Task: In the records below, find every line with the word "that" and copy it.
[[ Data under study, beginning ]]
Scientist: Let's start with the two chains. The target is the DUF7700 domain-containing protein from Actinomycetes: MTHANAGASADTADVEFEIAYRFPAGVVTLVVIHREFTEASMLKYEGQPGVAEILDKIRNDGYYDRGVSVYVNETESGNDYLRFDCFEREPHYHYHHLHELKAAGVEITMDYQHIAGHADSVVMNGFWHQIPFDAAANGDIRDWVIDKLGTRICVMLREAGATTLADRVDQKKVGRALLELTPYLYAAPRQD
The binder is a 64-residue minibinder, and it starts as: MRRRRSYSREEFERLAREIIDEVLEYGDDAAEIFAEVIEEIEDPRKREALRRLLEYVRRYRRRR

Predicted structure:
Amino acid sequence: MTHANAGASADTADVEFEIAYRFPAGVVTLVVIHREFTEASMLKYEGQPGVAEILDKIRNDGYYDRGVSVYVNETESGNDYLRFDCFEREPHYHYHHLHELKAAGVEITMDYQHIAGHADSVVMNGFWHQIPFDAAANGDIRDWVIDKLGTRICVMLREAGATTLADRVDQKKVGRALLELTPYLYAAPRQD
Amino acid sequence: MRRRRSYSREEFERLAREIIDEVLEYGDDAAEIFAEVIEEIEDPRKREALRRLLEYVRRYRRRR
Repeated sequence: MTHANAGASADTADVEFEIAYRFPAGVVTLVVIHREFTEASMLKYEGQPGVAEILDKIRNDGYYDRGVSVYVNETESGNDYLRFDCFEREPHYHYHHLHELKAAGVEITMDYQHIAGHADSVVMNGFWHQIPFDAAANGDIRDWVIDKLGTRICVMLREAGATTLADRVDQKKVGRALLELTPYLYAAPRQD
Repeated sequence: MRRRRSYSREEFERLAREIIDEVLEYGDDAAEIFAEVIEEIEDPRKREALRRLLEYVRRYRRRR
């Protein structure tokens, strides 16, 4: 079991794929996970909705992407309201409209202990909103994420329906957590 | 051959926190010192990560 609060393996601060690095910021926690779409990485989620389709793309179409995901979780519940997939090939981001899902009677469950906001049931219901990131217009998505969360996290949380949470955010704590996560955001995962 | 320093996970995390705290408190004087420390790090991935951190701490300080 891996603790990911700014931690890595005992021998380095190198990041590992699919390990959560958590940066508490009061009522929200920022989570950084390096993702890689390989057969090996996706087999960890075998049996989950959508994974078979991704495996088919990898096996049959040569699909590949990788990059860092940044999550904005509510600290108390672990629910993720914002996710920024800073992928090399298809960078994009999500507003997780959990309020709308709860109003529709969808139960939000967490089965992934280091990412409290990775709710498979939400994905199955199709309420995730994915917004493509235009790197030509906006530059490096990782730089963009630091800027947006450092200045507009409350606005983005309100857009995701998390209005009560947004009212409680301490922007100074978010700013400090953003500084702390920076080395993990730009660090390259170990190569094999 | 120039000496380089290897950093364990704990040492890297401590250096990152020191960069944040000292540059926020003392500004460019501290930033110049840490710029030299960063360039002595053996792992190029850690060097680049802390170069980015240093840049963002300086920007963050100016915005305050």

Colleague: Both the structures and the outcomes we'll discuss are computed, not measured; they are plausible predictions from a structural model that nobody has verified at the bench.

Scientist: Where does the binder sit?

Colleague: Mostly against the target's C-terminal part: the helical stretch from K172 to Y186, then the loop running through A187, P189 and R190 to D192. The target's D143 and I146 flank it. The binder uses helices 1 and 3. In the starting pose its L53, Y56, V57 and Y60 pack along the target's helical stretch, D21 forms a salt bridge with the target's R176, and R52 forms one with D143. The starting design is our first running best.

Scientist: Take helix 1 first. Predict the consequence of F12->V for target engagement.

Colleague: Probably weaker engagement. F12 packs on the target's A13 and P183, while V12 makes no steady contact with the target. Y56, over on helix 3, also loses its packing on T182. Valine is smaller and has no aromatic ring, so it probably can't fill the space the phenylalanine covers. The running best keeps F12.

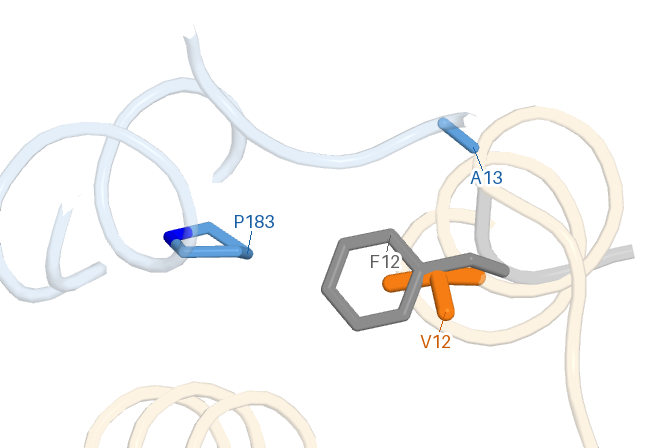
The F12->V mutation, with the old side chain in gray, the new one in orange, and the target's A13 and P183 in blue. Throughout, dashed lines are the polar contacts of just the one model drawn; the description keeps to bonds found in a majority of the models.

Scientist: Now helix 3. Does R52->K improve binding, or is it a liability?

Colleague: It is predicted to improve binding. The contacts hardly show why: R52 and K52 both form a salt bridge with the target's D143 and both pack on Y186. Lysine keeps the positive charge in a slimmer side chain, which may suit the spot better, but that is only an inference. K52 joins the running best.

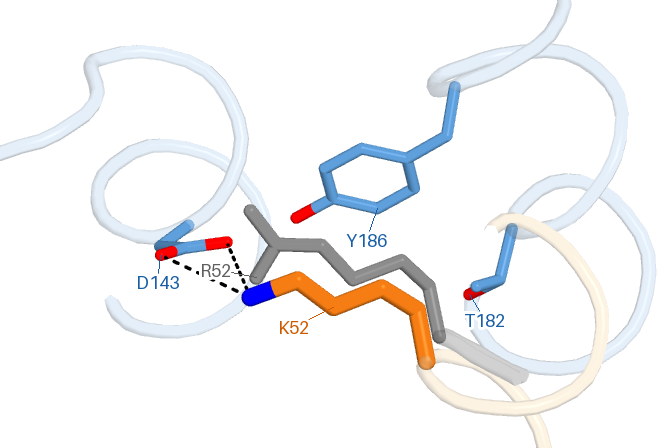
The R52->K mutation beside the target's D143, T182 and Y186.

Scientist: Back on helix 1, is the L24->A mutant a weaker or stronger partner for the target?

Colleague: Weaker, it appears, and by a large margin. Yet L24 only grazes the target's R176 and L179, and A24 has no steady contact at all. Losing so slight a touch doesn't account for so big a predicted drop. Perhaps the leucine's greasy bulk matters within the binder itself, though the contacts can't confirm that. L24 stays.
[[ Data under study, end ]]
Answer to this problem:
Colleague: Both the structures and the outcomes we'll discuss are computed, not measured; they are plausible predictions from a structural model that nobody has verified at the bench.
Colleague: It is predicted to improve binding. The contacts hardly show why: R52 and K52 both form a salt bridge with the target's D143 and both pack on Y186. Lysine keeps the positive charge in a slimmer side chain, which may suit the spot better, but that is only an inference. K52 joins the running best.
Colleague: Weaker, it appears, and by a large margin. Yet L24 only grazes the target's R176 and L179, and A24 has no steady contact at all. Losing so slight a touch doesn't account for so big a predicted drop. Perhaps the leucine's greasy bulk matters within the binder itself, though the contacts can't confirm that. L24 stays.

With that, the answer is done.